## What to work on
Among the lines below, count those that include "complex", and state the count alone.

◆ ◆ ◆

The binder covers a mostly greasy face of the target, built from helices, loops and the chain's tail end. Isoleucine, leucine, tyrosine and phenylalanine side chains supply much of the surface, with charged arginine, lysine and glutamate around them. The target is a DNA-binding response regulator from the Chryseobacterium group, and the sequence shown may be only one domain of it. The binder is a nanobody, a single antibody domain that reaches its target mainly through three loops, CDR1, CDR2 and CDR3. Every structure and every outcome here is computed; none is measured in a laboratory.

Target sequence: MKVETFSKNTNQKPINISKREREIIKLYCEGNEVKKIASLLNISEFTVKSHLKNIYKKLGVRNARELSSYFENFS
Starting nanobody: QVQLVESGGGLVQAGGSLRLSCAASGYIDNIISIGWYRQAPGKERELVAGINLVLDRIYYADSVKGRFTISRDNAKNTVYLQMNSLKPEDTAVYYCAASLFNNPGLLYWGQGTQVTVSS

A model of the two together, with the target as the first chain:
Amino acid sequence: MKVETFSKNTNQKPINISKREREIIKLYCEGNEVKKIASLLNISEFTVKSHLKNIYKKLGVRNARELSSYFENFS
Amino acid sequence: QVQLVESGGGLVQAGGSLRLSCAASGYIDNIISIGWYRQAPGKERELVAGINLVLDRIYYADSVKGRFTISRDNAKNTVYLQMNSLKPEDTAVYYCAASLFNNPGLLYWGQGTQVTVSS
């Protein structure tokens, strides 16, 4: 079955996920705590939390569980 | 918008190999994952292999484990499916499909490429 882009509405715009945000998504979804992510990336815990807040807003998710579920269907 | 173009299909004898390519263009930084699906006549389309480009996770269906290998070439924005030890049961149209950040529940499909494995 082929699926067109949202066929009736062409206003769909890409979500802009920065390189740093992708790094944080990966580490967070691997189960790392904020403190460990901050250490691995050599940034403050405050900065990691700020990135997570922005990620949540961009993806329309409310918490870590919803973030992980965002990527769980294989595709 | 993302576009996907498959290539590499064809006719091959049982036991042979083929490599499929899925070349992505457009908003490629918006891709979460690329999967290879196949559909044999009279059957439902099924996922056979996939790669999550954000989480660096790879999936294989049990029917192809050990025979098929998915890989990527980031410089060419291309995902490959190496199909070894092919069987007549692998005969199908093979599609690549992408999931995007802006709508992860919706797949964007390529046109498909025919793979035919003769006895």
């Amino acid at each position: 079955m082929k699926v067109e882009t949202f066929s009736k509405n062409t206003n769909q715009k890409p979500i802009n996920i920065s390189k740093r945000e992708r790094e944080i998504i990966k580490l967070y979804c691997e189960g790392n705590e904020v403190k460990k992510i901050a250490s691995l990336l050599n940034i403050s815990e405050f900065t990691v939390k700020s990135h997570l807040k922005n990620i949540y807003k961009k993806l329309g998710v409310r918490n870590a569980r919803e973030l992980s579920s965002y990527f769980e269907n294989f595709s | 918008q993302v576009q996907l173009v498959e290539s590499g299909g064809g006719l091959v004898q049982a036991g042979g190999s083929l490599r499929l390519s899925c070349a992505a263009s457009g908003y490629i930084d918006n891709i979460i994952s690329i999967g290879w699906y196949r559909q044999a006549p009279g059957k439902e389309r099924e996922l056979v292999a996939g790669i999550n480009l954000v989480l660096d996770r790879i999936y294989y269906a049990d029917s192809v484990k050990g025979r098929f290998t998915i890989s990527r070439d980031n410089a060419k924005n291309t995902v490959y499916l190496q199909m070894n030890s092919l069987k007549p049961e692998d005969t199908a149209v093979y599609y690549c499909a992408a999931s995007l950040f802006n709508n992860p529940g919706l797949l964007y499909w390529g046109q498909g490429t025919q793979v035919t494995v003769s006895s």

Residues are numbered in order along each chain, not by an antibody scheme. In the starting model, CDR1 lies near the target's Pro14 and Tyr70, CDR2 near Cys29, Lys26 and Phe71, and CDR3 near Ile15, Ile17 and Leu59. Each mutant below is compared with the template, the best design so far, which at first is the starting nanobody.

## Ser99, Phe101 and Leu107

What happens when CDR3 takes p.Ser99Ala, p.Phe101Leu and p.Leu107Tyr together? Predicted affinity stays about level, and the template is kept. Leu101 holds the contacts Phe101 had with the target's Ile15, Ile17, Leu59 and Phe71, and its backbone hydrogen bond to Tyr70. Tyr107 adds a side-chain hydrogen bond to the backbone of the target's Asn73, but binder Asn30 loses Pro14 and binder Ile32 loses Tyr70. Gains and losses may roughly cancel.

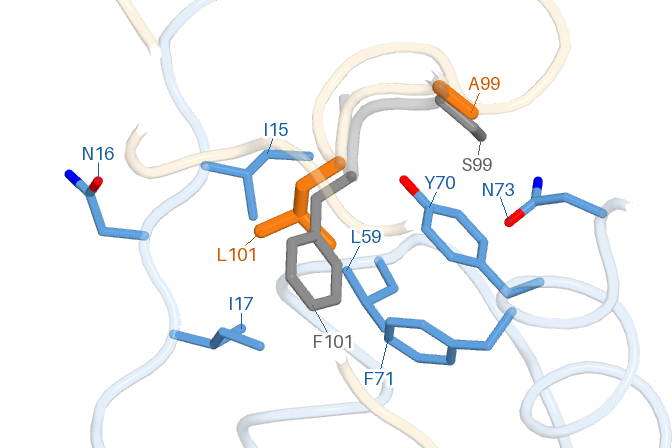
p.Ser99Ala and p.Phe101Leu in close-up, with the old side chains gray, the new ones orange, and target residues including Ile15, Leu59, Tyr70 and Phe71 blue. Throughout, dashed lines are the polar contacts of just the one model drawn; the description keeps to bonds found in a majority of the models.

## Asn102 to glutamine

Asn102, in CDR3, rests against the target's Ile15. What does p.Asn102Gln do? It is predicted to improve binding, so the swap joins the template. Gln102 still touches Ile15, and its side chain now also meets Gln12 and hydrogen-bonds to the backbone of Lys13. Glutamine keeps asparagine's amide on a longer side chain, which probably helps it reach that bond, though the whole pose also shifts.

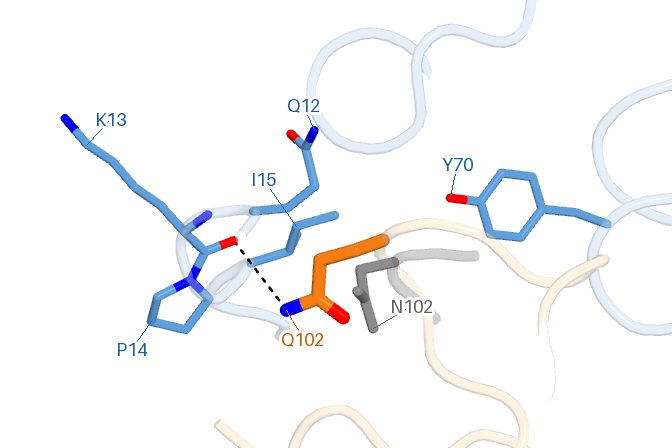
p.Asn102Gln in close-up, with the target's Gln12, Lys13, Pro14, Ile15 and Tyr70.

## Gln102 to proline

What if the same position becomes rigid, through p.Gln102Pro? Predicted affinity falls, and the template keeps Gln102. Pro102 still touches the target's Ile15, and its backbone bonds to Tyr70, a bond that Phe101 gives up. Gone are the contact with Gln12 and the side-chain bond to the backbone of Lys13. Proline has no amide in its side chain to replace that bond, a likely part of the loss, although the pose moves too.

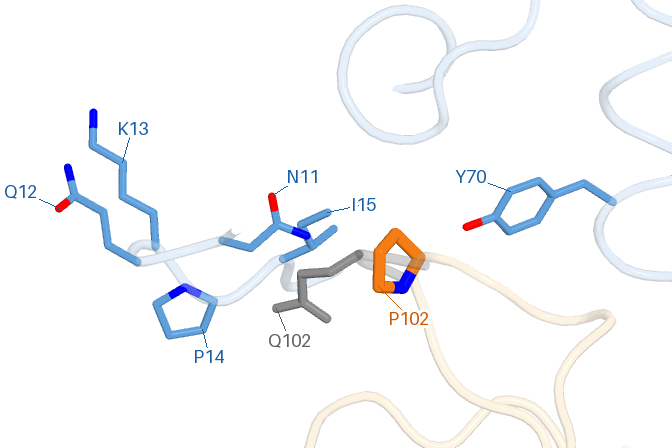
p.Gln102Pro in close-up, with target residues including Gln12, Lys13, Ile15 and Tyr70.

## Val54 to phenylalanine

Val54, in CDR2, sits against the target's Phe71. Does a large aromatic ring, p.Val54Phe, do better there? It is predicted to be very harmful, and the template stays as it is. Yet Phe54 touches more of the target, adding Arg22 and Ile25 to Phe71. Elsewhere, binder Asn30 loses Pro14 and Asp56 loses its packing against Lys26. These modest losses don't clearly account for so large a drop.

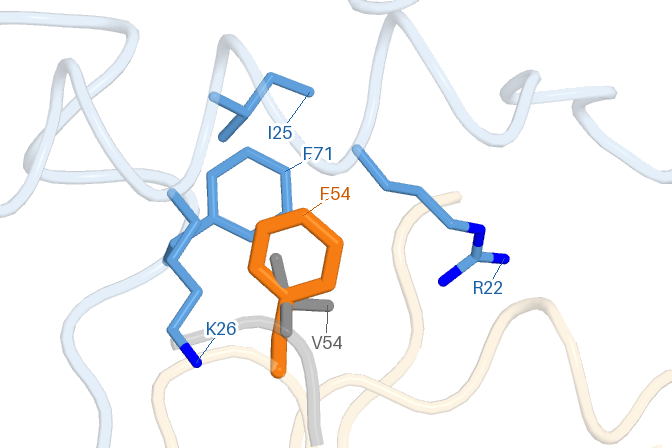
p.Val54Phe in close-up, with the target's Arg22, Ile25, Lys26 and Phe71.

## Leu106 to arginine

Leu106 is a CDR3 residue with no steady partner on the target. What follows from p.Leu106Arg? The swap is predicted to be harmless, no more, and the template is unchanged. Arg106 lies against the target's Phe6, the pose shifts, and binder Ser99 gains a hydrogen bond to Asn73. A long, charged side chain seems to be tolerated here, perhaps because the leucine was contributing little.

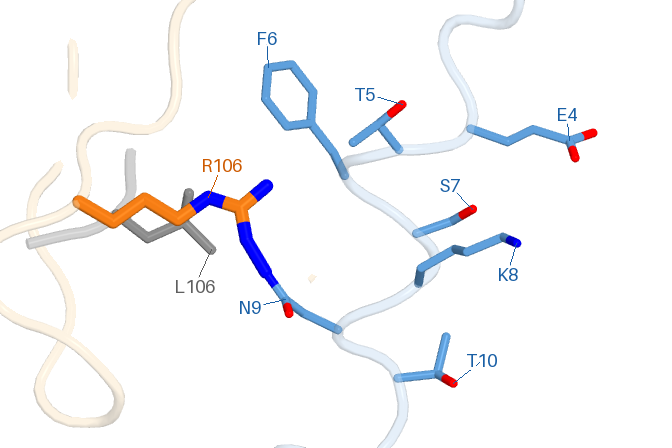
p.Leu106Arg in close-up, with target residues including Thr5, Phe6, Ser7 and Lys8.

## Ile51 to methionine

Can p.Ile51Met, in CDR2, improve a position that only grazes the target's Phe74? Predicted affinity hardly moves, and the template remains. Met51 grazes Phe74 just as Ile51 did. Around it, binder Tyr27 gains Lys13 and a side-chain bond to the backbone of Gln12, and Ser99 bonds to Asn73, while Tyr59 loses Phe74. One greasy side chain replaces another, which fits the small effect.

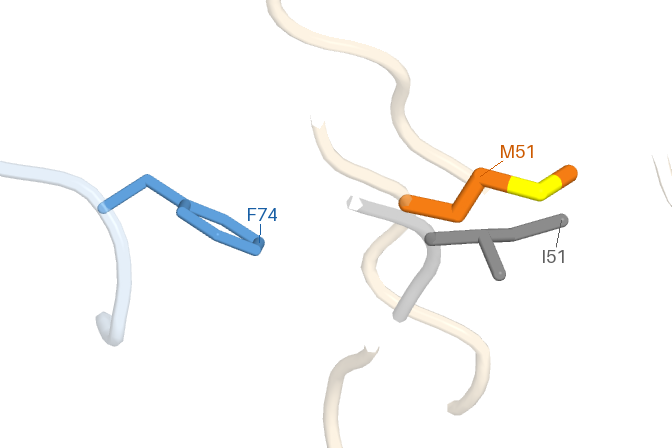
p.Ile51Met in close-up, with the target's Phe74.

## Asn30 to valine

◆ ◆ ◆

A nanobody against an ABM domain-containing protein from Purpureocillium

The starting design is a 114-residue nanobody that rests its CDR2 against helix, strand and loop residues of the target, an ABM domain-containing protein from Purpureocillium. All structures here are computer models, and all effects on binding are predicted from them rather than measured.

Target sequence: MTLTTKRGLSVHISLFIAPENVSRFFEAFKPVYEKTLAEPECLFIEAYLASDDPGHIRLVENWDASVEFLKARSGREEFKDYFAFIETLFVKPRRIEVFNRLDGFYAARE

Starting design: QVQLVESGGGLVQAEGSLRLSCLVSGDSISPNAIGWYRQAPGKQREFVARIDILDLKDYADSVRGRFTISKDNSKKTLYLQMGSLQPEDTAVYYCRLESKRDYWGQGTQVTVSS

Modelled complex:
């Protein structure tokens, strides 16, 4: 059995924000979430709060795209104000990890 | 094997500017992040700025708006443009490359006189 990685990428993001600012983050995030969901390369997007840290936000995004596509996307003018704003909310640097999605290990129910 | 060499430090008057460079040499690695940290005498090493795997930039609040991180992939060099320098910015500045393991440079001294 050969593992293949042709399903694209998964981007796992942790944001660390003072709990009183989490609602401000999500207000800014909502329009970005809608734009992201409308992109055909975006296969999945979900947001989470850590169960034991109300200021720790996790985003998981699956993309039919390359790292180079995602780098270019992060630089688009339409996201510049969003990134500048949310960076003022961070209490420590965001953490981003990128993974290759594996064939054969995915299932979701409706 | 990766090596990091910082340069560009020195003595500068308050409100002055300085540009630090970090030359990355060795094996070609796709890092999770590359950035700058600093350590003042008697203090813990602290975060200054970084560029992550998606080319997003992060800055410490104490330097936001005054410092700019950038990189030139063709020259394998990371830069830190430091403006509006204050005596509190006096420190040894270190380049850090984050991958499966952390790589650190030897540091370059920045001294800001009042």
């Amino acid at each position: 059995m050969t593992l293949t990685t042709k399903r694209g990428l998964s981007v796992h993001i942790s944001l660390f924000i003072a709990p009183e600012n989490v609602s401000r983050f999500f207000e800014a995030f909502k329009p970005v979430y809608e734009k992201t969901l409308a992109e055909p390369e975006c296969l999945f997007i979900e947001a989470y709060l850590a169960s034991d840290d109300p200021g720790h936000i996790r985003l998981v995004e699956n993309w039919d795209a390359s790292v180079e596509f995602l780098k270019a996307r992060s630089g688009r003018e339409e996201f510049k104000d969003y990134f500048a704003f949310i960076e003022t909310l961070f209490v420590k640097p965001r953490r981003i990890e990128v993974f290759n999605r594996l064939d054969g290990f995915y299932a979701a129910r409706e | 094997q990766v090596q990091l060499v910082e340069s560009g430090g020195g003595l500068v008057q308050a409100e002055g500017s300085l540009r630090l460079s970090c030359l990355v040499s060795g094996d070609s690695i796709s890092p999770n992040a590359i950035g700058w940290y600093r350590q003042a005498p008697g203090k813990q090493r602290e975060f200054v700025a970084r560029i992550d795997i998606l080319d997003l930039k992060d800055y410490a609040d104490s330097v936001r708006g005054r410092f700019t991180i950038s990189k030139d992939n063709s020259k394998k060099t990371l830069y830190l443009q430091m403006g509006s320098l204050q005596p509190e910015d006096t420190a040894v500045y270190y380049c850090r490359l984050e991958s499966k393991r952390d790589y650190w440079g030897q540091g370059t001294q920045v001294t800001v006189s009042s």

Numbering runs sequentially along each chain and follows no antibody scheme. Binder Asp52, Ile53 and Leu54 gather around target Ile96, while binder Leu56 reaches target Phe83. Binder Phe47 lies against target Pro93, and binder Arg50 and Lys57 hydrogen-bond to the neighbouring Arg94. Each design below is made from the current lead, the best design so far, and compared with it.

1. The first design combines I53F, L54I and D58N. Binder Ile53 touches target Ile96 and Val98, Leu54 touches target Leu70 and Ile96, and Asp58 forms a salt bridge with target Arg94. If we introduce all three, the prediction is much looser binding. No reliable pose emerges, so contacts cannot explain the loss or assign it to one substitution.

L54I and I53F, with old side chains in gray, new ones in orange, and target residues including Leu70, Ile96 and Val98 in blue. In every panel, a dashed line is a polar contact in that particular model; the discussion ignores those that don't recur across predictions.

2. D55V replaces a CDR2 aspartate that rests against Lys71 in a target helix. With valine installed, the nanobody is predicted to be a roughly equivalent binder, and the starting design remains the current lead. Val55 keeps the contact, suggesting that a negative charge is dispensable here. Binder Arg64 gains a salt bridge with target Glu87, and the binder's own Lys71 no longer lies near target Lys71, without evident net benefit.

◆ ◆ ◆

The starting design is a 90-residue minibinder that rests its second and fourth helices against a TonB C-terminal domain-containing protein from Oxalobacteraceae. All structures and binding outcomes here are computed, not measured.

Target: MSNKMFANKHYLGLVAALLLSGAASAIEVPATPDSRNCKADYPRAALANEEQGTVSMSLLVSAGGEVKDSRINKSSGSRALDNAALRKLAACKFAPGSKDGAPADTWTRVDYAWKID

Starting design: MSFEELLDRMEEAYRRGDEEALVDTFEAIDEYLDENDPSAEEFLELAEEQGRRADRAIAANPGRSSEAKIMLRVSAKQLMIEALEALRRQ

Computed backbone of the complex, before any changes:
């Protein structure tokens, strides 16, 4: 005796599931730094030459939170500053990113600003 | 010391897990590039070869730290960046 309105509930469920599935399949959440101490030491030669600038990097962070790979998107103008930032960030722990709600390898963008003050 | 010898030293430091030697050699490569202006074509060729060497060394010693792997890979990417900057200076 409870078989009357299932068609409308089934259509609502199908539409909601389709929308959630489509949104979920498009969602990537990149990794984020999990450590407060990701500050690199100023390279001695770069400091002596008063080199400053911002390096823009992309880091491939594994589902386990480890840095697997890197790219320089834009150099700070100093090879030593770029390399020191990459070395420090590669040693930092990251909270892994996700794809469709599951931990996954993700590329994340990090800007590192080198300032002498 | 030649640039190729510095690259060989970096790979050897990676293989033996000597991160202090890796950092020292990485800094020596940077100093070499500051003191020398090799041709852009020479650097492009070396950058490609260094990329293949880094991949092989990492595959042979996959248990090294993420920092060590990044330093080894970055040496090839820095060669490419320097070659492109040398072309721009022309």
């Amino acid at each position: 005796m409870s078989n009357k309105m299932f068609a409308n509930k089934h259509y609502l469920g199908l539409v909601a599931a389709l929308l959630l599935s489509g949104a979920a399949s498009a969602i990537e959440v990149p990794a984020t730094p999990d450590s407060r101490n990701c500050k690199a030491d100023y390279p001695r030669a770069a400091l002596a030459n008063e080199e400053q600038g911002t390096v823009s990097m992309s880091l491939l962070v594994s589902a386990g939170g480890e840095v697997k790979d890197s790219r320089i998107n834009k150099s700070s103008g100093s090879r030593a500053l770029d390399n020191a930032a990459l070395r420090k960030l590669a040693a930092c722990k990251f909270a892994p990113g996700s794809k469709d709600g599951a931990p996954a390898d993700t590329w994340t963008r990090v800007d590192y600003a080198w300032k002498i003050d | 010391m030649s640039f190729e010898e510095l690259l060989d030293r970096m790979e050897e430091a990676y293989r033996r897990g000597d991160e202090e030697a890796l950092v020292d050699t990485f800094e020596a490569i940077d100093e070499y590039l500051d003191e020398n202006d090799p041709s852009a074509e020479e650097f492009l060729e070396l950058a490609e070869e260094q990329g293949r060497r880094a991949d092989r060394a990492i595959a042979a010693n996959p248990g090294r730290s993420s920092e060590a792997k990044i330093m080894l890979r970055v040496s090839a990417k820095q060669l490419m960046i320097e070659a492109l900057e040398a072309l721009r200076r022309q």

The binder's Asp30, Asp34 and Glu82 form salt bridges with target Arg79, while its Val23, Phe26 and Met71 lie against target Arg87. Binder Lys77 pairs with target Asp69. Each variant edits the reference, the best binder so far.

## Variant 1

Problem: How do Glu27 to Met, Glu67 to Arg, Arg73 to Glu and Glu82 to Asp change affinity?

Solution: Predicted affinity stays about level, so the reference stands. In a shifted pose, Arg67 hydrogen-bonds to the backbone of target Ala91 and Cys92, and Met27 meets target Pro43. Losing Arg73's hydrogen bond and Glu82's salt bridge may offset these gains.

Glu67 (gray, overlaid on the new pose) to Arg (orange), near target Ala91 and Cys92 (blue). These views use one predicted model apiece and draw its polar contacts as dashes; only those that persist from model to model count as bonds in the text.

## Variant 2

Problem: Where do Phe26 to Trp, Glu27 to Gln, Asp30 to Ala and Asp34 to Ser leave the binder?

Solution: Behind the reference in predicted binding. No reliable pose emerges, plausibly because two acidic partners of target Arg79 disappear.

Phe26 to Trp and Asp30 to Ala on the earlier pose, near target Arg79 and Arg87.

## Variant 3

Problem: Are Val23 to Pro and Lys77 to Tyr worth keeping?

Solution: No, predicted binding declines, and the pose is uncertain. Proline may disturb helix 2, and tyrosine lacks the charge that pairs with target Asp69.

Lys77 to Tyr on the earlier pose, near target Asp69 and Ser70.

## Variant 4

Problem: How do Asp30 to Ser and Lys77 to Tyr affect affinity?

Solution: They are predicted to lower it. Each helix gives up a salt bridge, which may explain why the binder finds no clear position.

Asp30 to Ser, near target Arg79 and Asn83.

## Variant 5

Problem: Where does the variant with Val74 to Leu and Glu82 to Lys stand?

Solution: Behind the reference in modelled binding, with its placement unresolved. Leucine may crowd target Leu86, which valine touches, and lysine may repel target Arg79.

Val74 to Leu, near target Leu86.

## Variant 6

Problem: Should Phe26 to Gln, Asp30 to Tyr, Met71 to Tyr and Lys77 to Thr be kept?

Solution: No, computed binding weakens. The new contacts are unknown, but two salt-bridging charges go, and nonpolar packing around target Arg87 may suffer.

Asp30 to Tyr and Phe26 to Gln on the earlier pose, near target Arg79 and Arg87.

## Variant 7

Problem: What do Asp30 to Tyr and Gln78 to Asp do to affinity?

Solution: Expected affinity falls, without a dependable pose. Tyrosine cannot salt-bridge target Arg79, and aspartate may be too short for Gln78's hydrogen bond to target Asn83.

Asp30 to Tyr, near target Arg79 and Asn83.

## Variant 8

◆ ◆ ◆

## Solution to this problem
2